# Records for this exercise
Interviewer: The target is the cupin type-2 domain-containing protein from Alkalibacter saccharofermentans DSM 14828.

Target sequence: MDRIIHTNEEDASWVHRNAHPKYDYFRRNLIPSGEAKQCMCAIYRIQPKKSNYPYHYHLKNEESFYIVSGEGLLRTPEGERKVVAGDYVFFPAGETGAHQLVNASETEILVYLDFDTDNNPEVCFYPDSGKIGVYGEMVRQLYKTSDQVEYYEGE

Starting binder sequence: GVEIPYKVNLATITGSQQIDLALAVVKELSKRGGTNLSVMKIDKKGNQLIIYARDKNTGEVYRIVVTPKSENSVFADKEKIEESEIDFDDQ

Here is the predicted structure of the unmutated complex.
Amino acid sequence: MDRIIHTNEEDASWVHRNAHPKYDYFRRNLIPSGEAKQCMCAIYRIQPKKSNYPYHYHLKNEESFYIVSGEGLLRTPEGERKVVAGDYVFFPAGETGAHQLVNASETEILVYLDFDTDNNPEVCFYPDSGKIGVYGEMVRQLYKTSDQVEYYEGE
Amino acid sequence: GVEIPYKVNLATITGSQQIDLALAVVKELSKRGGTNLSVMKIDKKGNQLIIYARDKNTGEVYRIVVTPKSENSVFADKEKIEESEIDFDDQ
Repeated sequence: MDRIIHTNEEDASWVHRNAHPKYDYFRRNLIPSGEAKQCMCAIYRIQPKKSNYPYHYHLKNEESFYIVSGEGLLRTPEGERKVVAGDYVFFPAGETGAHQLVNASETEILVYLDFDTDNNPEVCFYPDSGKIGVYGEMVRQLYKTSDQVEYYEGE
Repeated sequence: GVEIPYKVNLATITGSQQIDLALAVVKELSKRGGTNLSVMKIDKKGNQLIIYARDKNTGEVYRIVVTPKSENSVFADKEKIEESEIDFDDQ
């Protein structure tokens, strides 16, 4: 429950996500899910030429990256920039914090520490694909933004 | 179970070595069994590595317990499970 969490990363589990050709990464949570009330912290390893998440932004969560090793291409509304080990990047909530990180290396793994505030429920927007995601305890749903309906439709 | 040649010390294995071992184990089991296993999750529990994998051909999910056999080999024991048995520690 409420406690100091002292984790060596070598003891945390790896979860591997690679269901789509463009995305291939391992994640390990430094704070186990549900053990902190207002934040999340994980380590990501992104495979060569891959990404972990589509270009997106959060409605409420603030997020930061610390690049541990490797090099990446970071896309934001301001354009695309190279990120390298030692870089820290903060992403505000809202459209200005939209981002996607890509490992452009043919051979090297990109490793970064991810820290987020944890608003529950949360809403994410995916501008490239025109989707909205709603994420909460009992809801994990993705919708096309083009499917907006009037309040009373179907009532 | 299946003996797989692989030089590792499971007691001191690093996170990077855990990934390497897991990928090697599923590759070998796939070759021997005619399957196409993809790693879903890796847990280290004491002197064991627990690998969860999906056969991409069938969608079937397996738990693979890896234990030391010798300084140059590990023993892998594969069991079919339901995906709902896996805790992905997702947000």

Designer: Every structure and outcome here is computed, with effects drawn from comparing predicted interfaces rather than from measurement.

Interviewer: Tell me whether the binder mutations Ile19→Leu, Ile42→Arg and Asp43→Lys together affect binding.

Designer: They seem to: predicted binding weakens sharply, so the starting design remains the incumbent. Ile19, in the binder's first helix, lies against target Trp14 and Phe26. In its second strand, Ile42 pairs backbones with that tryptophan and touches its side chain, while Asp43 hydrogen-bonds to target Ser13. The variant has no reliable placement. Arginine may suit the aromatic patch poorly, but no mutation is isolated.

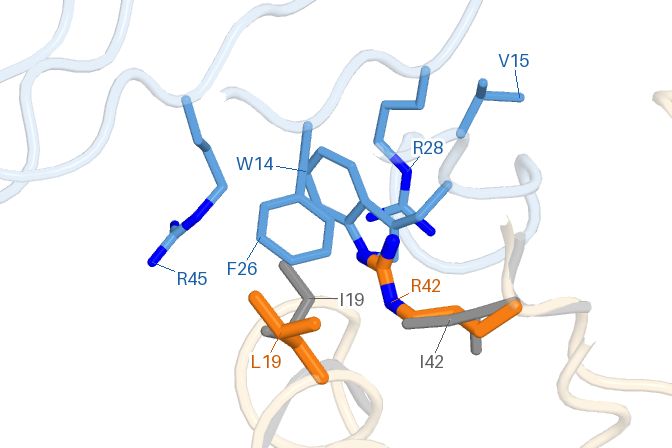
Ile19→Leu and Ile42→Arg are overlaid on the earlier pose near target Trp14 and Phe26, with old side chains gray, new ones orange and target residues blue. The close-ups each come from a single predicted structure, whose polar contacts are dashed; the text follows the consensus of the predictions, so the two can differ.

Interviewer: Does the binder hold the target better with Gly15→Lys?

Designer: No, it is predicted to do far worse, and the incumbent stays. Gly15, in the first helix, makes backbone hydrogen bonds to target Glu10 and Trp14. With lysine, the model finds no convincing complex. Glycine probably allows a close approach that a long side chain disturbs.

# Prompt
Aside from its pictures, the listing must be given again in full, exactly as it appears.

# Output of the exercise
Interviewer: The target is the cupin type-2 domain-containing protein from Alkalibacter saccharofermentans DSM 14828.

Target sequence: MDRIIHTNEEDASWVHRNAHPKYDYFRRNLIPSGEAKQCMCAIYRIQPKKSNYPYHYHLKNEESFYIVSGEGLLRTPEGERKVVAGDYVFFPAGETGAHQLVNASETEILVYLDFDTDNNPEVCFYPDSGKIGVYGEMVRQLYKTSDQVEYYEGE

Starting binder sequence: GVEIPYKVNLATITGSQQIDLALAVVKELSKRGGTNLSVMKIDKKGNQLIIYARDKNTGEVYRIVVTPKSENSVFADKEKIEESEIDFDDQ

Here is the predicted structure of the unmutated complex.
Amino acid sequence: MDRIIHTNEEDASWVHRNAHPKYDYFRRNLIPSGEAKQCMCAIYRIQPKKSNYPYHYHLKNEESFYIVSGEGLLRTPEGERKVVAGDYVFFPAGETGAHQLVNASETEILVYLDFDTDNNPEVCFYPDSGKIGVYGEMVRQLYKTSDQVEYYEGE
Amino acid sequence: GVEIPYKVNLATITGSQQIDLALAVVKELSKRGGTNLSVMKIDKKGNQLIIYARDKNTGEVYRIVVTPKSENSVFADKEKIEESEIDFDDQ
Repeated sequence: MDRIIHTNEEDASWVHRNAHPKYDYFRRNLIPSGEAKQCMCAIYRIQPKKSNYPYHYHLKNEESFYIVSGEGLLRTPEGERKVVAGDYVFFPAGETGAHQLVNASETEILVYLDFDTDNNPEVCFYPDSGKIGVYGEMVRQLYKTSDQVEYYEGE
Repeated sequence: GVEIPYKVNLATITGSQQIDLALAVVKELSKRGGTNLSVMKIDKKGNQLIIYARDKNTGEVYRIVVTPKSENSVFADKEKIEESEIDFDDQ
């Protein structure tokens, strides 16, 4: 429950996500899910030429990256920039914090520490694909933004 | 179970070595069994590595317990499970 969490990363589990050709990464949570009330912290390893998440932004969560090793291409509304080990990047909530990180290396793994505030429920927007995601305890749903309906439709 | 040649010390294995071992184990089991296993999750529990994998051909999910056999080999024991048995520690 409420406690100091002292984790060596070598003891945390790896979860591997690679269901789509463009995305291939391992994640390990430094704070186990549900053990902190207002934040999340994980380590990501992104495979060569891959990404972990589509270009997106959060409605409420603030997020930061610390690049541990490797090099990446970071896309934001301001354009695309190279990120390298030692870089820290903060992403505000809202459209200005939209981002996607890509490992452009043919051979090297990109490793970064991810820290987020944890608003529950949360809403994410995916501008490239025109989707909205709603994420909460009992809801994990993705919708096309083009499917907006009037309040009373179907009532 | 299946003996797989692989030089590792499971007691001191690093996170990077855990990934390497897991990928090697599923590759070998796939070759021997005619399957196409993809790693879903890796847990280290004491002197064991627990690998969860999906056969991409069938969608079937397996738990693979890896234990030391010798300084140059590990023993892998594969069991079919339901995906709902896996805790992905997702947000």

Designer: Every structure and outcome here is computed, with effects drawn from comparing predicted interfaces rather than from measurement.

Interviewer: Tell me whether the binder mutations Ile19→Leu, Ile42→Arg and Asp43→Lys together affect binding.

Designer: They seem to: predicted binding weakens sharply, so the starting design remains the incumbent. Ile19, in the binder's first helix, lies against target Trp14 and Phe26. In its second strand, Ile42 pairs backbones with that tryptophan and touches its side chain, while Asp43 hydrogen-bonds to target Ser13. The variant has no reliable placement. Arginine may suit the aromatic patch poorly, but no mutation is isolated.

Ile19→Leu and Ile42→Arg are overlaid on the earlier pose near target Trp14 and Phe26, with old side chains gray, new ones orange and target residues blue. The close-ups each come from a single predicted structure, whose polar contacts are dashed; the text follows the consensus of the predictions, so the two can differ.

Interviewer: Does the binder hold the target better with Gly15→Lys?

Designer: No, it is predicted to do far worse, and the incumbent stays. Gly15, in the first helix, makes backbone hydrogen bonds to target Glu10 and Trp14. With lysine, the model finds no convincing complex. Glycine probably allows a close approach that a long side chain disturbs.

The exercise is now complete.